I think a lot of people misread a market like this.

    They see oil stay high, the dollar stay firm, and geopolitical noise keep coming, then assume stocks should already be rolling over. But equities do not price raw fear very well. They price transmission. And right now the market still seems to believe that higher oil is a risk, not yet a profit-cycle breaker.

    That matters. A macro shock only really changes the equity trend when it starts traveling beyond the headline and into margins, guidance, hiring, credit, and consumer behavior. Until then, strong earnings can keep overpowering a lot of ugly macro optics.

    So I don’t think current strength automatically means the market is irrational or complacent. It may simply mean investors still trust corporate resilience more than they fear the energy shock. In other words, the market is not saying nothing is wrong. It’s saying show me where this actually breaks earnings.
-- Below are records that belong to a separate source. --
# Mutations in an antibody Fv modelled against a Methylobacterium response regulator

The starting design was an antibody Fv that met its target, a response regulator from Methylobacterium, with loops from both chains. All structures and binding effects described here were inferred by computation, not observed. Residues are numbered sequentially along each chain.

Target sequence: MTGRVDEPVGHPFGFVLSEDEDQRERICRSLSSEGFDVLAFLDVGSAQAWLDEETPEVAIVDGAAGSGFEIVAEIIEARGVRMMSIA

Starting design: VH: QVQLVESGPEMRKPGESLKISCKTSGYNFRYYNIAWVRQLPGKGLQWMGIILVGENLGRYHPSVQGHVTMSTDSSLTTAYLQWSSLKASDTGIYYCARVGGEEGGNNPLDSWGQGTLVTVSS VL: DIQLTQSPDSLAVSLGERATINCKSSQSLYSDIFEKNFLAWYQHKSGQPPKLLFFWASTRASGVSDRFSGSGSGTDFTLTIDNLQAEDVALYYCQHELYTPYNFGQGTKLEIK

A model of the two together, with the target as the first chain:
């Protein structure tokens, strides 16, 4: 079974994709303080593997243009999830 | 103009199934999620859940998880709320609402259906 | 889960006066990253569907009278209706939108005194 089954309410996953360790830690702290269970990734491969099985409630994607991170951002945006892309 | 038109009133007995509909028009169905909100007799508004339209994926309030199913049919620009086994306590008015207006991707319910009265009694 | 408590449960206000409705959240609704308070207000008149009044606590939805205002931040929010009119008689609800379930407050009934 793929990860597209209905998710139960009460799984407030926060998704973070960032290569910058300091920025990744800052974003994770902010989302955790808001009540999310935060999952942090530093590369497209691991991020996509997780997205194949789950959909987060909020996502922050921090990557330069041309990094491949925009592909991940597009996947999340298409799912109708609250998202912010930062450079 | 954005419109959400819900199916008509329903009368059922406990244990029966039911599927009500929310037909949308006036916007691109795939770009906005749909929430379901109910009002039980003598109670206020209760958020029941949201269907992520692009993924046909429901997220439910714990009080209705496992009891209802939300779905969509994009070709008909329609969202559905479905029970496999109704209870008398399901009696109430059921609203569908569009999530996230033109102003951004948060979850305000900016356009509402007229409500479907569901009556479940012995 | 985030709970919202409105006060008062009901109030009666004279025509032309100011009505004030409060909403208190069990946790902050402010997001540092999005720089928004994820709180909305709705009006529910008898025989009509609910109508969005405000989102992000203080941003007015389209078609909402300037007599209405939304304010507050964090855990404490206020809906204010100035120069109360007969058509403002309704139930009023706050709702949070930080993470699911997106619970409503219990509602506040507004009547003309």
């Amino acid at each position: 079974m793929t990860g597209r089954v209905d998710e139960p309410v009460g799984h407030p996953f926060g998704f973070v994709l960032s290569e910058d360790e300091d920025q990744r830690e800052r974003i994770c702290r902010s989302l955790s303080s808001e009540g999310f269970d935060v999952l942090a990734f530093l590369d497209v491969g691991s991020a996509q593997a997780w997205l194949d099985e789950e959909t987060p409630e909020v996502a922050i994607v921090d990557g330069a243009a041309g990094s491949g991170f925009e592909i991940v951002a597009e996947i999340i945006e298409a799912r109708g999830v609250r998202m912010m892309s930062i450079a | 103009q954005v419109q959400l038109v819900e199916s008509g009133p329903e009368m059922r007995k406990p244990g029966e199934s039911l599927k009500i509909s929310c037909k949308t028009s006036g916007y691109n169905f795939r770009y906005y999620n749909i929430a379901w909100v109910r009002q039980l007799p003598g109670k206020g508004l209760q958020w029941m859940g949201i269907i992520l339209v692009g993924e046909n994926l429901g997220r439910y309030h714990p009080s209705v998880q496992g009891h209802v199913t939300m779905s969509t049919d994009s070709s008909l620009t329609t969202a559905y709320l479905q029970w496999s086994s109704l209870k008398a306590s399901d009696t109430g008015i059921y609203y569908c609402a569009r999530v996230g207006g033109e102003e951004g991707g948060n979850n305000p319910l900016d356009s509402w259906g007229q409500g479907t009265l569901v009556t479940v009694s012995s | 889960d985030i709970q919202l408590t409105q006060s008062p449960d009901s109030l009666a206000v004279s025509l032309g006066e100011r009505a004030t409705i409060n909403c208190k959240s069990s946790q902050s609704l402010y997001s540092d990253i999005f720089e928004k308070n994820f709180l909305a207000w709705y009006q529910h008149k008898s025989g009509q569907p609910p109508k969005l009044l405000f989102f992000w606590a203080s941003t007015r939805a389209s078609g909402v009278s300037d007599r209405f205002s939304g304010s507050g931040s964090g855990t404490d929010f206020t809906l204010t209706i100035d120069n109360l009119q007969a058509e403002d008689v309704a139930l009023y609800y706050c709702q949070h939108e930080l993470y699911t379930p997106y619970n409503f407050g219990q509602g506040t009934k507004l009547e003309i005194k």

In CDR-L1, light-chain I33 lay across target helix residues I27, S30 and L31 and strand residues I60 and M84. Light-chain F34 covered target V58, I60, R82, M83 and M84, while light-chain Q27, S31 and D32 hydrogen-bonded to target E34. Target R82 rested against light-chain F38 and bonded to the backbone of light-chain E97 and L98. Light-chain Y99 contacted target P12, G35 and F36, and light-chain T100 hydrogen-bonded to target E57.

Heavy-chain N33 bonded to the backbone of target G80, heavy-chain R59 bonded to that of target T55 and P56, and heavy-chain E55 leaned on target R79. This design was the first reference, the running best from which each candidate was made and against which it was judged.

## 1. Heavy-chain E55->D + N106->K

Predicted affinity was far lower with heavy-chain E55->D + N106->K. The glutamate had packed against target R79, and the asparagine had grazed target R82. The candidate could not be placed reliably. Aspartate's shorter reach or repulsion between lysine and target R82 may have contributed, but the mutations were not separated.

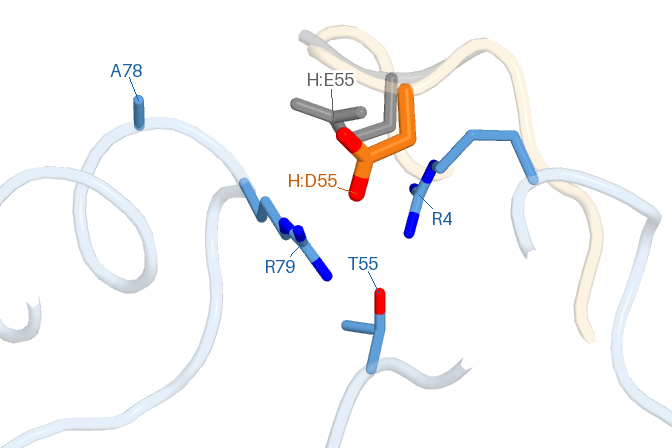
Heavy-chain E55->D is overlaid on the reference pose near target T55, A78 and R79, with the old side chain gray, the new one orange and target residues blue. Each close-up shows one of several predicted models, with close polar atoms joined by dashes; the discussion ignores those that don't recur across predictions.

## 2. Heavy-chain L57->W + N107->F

    That’s why I still lean constructive here. Not because the macro backdrop is clean, but because the market keeps proving that bad headlines alone are not enough. Until higher oil becomes a real earnings problem instead of just a macro concern, I can understand why the path of least resistance for equities is still up.

    This market is not ignoring risk, it’s just still trusting earnings more than it fears oil
    byu/Zestyclose_Mail_4569 ininvesting



    Posted by Zestyclose_Mail_4569

    5 Comments

    1. I agree. It if the ceasefire was announced right before the earnings season, in which we will see limited effect on the Q1 revenues from the oil shock. But Q2 and Q3 might get interesting. Consumers sentiment and the stock market is pretty disconnected. Either stocks will correct or Consumers sentiment will correct.

    2. outofmymind49 on

      Stocks and equities are price based on expected cash flows.. it doesn’t get much simpler than that. 

      If companies are making record profit, is it a surprise that the market keeps soaring? Until this changes, the market will continue on an upward tear

      This is a core tenet of finance 

    3. aotus_trivirgatus on

      Hold on a second.

      Who’s in charge of policing the integrity of earnings reports? The Securities and Exchange Commission.

      Who heads the Securities and Exchange Commission? Republican mega-donor and crypto bro Paul Atkins, whose first act was to announce that [reporting requirements for public companies in the United States were to be relaxed from quarterly to every six months](https://www.reuters.com/business/us-sec-chairman-atkins-vows-fast-track-scrapping-quarterly-corporate-reports-ft-2025-09-29/).

      Do you trust this guy to investigate a company for earnings fraud, making Der Fuehrer look bad?

      Heck, do you trust this guy not to HELP companies commit earnings fraud?